Os alemães parecem ter uma afinidade particular com narrativas que exploram cenários extremos e reflexões sobre o caos. Conhecidos por sua disciplina e paixão por cervejas, os alemães revelam um lado fervoroso quando temas polêmicos vêm à tona. O cinema produzido na Alemanha reflete essa dualidade, indo além de rótulos superficiais. As histórias levadas às telas muitas vezes traduzem o espírito de um povo plural, sem cair na armadilha de estereótipos. Embora questões políticas estejam entre os temas recorrentes, não são o único foco.
O nazismo, por exemplo, é uma referência frequente, mas longe de limitar a criatividade. Obras como a distopia singular “Contra Todos”, dirigida por Moritz Mohr, mostram a capacidade alemã de construir críticas afiadas e profundas. Mohr, junto aos roteiristas Tyler Burton Smith e Arend Remmers, aborda com precisão a sociedade do espetáculo, o papel da imprensa e a sensação de desalento que permeia a juventude contemporânea, presa a um sistema que destrói sem remorso.
A trama acompanha um jovem anônimo que relembra os tempos felizes de café da manhã em família, enquanto hoje o cereal Frosty Puffs, antes símbolo de união, patrocina o regime totalitário que elimina qualquer resistência. O protagonista, interpretado por Bill Skarsgård, é um justiceiro consumido pela vingança após perder sua família em um massacre orquestrado por Hilda Van Der Koy, líder autoritária que instaurou o Abate, uma prática cruel para espalhar o medo. Enterrado numa floresta e sobrevivendo de forma primitiva, o jovem decide se tornar um guerreiro implacável, enfrentando desafios brutais.

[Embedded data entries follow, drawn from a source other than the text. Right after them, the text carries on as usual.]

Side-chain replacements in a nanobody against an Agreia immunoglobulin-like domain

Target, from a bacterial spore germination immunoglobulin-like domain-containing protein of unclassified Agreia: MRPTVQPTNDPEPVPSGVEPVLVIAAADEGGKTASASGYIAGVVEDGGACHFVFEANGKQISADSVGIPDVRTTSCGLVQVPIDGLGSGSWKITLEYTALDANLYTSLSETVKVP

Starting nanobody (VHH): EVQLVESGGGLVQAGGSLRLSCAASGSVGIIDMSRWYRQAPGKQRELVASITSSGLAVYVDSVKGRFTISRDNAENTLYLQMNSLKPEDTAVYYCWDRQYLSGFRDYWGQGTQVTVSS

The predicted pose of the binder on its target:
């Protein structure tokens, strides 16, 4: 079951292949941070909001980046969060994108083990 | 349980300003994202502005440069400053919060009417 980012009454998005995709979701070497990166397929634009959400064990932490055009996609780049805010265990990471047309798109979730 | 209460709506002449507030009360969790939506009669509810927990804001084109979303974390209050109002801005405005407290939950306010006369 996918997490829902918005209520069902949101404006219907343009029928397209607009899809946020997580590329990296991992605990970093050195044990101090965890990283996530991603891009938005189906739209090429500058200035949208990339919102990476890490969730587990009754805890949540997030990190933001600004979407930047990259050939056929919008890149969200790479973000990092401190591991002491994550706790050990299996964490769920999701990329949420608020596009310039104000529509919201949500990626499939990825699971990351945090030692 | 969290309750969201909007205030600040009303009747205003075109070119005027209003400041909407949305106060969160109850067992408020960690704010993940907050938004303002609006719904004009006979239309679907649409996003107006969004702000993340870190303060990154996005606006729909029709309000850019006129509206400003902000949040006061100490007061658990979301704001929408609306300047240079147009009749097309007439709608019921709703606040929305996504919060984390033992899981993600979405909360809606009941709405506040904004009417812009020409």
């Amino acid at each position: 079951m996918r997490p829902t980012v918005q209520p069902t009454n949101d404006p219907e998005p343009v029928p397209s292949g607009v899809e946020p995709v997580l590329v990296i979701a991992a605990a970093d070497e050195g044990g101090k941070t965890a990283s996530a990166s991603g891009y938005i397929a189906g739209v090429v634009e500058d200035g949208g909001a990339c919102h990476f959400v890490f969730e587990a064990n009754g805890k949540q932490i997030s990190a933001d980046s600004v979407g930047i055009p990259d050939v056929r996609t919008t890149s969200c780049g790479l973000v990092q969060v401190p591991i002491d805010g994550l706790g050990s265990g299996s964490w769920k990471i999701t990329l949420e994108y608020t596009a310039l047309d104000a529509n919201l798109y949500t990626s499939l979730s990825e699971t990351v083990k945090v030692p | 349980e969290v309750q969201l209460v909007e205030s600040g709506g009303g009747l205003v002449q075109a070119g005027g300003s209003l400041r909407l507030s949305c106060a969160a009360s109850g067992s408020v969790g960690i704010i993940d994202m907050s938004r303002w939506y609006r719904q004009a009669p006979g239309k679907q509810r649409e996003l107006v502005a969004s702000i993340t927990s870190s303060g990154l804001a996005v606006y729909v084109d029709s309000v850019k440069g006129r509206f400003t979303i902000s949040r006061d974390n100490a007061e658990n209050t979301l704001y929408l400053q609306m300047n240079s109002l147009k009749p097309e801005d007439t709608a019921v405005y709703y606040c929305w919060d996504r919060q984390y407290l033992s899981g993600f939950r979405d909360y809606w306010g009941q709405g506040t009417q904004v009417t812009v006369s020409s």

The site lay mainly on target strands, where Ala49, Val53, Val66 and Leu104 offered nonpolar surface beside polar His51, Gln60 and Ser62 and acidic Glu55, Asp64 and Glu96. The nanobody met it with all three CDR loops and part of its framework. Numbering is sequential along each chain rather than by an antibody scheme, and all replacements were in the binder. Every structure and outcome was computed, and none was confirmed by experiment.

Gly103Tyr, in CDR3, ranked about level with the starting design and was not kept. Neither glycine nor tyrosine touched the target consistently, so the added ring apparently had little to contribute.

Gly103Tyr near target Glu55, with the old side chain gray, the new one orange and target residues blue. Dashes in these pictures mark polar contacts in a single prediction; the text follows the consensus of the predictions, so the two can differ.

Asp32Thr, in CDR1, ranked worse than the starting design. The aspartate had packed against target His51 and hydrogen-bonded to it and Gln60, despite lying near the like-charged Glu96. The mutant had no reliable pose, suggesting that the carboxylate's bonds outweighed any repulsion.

A atmosfera niilista remete a clássicos como “Laranja Mecânica” (1972), mas com um toque próprio, evidenciado pela complexidade de seus coadjuvantes. Hilda, por exemplo, interpretada por Famke Janssen, vai além de uma vilã caricata, revelando traços de humanidade. Enquanto isso, o protagonista é constantemente assombrado por visões da irmã morta, Mina, vivida por Quinn Copeland, o que adiciona camadas emocionais à sua trajetória.
“Contra Todos” reforça a tradição alemã de narrativas sombrias, alinhando-se a produções como “Quatro Minutos” (2006), de Chris Kraus; “Nós Somos Jovens, Nós Somos Fortes” (2014), de Burham Qurbani; e “E Amanhã… O Mundo Todo” (2020), de Julia von Heinz. Este movimento contemporâneo se destaca pela coragem em abordar temas difíceis com honestidade, sem a pretensão de consensos fáceis. Há uma autenticidade germânica na forma como essas histórias desconstroem realidades, levando o espectador a refletir sobre questões universais com um olhar crítico e provocador.